Applying for Transfer

One of the things you have to check right away is the deadlines for transfer application. These deadlines will vary from one college to another, but some might want the application dealt with a year in advance.

It’s wise to follow the life rule of “the early bird gets the worm” here. Don’t cut it too close to the application deadlines; instead, get all the information and papers you’ll need as soon as you can.

So which materials will you need to apply for a college transfer? Here are the ones most colleges ask for:

  • College application (common or coalition)
  • High school transcript
  • College transcript
  • Application fees ($45–50 on average, but can go as high up as $90) or a fee waiver
  • Letter(s) of recommendation
  • ACT or SAT scores

Now, the below is a generalization of how the application process should transpire. You might run into a few distinct instructions in your case, but this is more or less how every application unfolds.

The first step will be for you to send your application online, preferably a year before you transfer. After that, you’ll likely have to pay the application fees (which are usually nonrefundable). After that, you’ll need to request that your credits, test scores, transfers, and other things get transferred.

That’s pretty much it for the application process itself. However, it’s also a good idea to stay engaged with your target school through campus tours and programs you can follow.

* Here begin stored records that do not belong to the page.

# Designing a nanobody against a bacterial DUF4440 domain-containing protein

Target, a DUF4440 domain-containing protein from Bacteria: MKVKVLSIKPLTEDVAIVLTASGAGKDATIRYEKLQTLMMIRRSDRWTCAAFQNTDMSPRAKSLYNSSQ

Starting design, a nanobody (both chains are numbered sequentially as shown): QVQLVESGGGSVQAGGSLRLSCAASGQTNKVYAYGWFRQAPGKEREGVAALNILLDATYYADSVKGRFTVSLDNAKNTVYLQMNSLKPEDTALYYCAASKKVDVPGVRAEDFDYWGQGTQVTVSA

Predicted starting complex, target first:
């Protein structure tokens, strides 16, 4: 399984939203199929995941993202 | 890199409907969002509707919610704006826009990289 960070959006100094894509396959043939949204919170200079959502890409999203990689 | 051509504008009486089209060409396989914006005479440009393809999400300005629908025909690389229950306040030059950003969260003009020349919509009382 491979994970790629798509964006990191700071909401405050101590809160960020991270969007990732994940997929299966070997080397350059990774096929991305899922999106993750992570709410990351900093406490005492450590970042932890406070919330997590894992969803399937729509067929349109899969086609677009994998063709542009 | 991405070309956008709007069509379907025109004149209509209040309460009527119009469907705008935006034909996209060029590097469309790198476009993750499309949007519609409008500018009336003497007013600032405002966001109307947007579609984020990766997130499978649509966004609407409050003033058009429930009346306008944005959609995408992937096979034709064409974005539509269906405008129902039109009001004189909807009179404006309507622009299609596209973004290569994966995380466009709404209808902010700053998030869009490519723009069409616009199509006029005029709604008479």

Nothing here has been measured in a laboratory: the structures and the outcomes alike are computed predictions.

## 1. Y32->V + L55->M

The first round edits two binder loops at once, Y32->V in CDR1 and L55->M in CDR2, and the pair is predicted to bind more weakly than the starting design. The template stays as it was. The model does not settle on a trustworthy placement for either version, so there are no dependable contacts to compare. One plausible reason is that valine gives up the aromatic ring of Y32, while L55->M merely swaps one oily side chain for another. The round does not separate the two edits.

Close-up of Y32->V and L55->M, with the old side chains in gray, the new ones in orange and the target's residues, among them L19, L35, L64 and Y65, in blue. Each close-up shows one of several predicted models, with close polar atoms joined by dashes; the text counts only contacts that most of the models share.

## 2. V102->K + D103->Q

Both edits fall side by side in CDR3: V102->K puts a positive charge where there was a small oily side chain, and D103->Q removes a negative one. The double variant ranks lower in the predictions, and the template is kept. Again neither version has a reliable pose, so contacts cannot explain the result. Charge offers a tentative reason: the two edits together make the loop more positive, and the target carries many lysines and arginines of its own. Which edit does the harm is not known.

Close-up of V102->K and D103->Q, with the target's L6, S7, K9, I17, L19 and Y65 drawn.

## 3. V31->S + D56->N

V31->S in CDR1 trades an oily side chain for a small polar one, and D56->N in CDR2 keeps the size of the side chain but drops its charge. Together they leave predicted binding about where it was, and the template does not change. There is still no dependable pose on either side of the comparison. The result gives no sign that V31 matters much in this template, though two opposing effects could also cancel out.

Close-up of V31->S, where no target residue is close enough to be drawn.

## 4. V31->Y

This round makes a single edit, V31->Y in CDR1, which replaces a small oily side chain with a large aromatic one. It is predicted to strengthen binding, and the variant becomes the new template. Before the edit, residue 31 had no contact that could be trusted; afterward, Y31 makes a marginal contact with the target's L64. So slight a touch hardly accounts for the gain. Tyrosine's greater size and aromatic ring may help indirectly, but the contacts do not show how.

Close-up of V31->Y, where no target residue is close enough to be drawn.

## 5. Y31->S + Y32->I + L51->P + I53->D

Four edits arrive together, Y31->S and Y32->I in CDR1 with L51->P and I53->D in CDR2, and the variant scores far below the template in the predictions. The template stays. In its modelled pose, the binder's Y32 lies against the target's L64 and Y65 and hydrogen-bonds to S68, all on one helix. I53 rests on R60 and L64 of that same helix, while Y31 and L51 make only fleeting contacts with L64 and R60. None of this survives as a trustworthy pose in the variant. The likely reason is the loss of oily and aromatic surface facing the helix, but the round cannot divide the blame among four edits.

How Will the Transfer Affect Loans and Other Financials?

Before anyone gets their hopes up: no, you don’t lose your student debt when you transfer. It’s still money owed, and you’ll have to repay it plus interest.

Loans, on the other hand, don’t carry over to the next college. That’s because factors like the price of attendance change when switching, changing your eligibility for loans. So you’ll have to resubmit your FASFA (Free Application for Federal Student Aid).

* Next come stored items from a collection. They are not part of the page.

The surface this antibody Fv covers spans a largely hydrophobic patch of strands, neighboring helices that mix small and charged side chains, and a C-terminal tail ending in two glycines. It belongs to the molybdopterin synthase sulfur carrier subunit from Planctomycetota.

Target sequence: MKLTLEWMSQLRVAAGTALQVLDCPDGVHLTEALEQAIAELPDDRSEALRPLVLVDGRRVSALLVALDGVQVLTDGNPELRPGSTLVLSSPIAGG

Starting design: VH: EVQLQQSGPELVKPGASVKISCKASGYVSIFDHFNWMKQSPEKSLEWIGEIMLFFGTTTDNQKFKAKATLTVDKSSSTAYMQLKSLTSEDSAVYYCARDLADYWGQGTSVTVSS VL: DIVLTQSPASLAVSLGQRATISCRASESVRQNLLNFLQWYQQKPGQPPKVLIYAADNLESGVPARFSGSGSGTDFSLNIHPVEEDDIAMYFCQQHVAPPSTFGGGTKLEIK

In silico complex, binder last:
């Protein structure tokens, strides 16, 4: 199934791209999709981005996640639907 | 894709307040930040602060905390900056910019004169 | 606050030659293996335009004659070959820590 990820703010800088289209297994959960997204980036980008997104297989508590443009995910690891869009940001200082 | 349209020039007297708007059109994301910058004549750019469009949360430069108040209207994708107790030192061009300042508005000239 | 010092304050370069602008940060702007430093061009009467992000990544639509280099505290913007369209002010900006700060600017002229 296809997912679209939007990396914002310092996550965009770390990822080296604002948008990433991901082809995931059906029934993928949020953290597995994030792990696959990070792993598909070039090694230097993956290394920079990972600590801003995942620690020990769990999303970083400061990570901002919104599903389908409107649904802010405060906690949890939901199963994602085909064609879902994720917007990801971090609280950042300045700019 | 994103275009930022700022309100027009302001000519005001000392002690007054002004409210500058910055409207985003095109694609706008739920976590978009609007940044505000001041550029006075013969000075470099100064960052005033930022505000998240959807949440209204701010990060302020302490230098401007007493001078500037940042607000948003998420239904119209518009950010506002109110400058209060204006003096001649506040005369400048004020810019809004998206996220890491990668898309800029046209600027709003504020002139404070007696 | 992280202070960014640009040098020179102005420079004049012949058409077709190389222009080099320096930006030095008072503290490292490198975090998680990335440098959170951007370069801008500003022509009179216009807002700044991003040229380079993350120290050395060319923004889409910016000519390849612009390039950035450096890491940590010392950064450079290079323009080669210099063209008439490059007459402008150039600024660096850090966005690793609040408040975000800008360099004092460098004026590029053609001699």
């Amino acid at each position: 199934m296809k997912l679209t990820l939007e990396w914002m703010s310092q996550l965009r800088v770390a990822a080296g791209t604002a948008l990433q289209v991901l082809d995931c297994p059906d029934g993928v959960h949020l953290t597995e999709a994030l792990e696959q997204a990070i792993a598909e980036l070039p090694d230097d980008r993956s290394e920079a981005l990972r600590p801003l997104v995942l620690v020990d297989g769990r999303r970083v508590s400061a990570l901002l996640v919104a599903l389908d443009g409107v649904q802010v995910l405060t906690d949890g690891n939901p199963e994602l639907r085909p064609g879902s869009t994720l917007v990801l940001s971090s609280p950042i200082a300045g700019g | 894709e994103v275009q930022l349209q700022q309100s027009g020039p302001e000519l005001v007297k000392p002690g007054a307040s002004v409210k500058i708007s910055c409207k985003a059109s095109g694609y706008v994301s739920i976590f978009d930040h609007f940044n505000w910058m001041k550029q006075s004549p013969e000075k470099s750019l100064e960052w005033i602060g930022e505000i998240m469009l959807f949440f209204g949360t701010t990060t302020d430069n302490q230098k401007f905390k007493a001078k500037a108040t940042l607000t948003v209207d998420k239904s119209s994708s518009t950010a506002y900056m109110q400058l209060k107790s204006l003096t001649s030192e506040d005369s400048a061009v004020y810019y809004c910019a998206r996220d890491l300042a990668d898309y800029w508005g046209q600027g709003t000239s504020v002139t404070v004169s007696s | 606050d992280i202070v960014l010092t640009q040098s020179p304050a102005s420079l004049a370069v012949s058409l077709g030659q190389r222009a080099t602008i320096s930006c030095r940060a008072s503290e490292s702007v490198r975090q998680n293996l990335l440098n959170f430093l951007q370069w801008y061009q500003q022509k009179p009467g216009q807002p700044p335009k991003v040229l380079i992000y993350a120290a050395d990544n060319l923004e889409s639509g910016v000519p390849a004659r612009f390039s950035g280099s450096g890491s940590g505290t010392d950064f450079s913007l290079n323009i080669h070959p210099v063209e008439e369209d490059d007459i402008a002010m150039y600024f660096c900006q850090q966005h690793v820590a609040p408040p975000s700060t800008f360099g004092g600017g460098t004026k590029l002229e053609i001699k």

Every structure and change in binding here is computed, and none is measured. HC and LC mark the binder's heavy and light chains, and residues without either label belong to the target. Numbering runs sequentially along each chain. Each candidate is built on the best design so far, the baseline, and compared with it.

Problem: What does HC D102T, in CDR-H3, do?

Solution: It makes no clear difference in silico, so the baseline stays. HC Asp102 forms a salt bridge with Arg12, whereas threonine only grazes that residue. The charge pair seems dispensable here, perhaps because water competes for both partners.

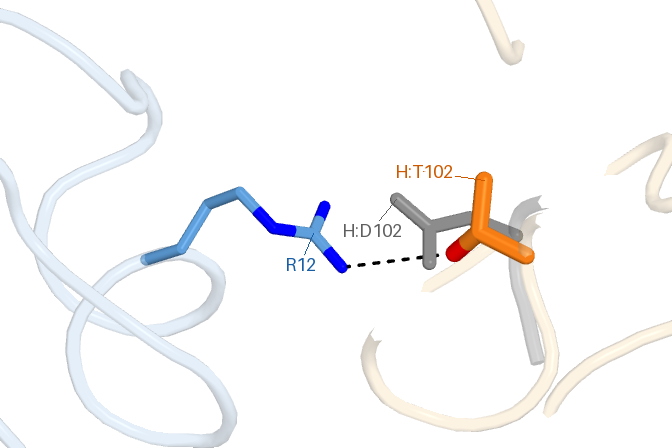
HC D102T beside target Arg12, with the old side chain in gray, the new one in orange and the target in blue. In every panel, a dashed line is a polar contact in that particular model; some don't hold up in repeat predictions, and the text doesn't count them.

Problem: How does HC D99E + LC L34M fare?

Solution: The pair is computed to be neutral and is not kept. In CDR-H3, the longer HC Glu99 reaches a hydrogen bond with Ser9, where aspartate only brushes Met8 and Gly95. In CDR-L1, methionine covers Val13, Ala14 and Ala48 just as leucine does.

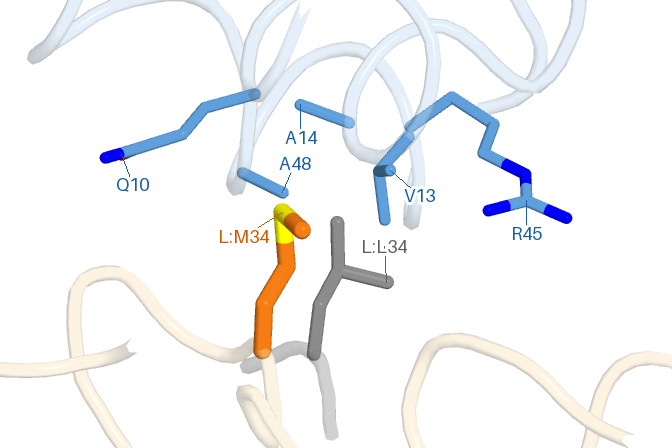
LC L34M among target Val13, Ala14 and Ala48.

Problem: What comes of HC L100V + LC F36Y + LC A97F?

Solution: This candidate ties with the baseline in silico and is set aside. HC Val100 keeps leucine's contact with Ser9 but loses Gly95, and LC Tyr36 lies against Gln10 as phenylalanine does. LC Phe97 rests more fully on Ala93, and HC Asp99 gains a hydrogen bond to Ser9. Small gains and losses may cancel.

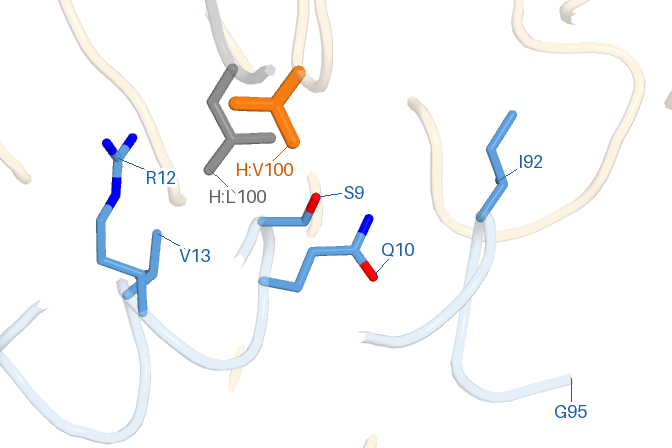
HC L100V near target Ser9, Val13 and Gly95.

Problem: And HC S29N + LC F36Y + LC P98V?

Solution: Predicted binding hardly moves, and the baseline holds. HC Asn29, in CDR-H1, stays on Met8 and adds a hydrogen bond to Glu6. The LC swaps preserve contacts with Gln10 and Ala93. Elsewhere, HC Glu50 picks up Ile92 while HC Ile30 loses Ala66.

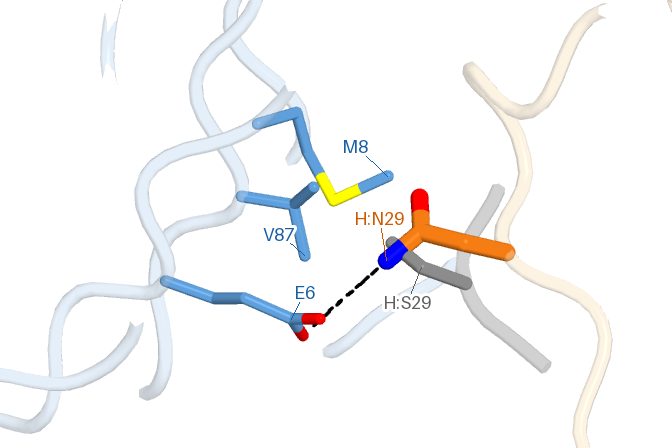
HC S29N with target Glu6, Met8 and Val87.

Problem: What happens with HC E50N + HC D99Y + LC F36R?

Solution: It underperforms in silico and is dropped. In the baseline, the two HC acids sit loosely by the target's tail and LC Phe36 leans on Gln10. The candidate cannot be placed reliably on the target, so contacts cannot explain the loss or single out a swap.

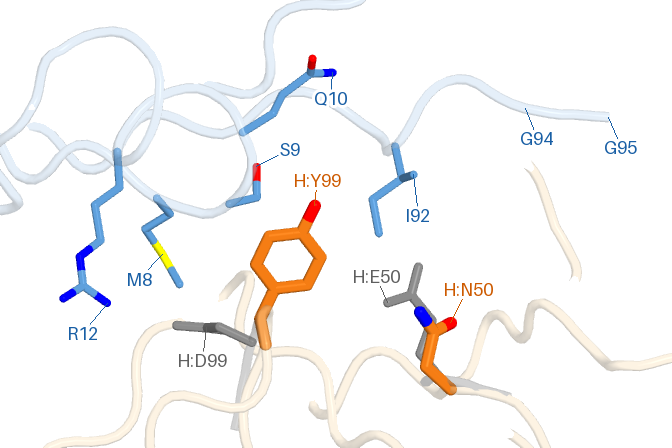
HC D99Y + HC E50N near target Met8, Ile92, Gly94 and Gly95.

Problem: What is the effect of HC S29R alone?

This shouldn’t be too problematic. If you’re transferring at the start of the school year, simply fill out the application with the new college’s info instead of the old one. Make sure to update the application with this new info if you’re transferring schools mid-semester.

[Taking out on student loans? Do it with these tips from Forbes.]

Keep in mind that your federal award aid could differ upon transferring, though it isn’t exactly the norm.

For example, if you transfer mid-semester, you’ll likely lose your aid until the end of the school year, especially since it’s a first-come-first-served kind of deal. There are also private loans and Parent PLUS loans, which typically go up to the cost of attendance. If the new college’s price is much higher or lower, the money you get may change.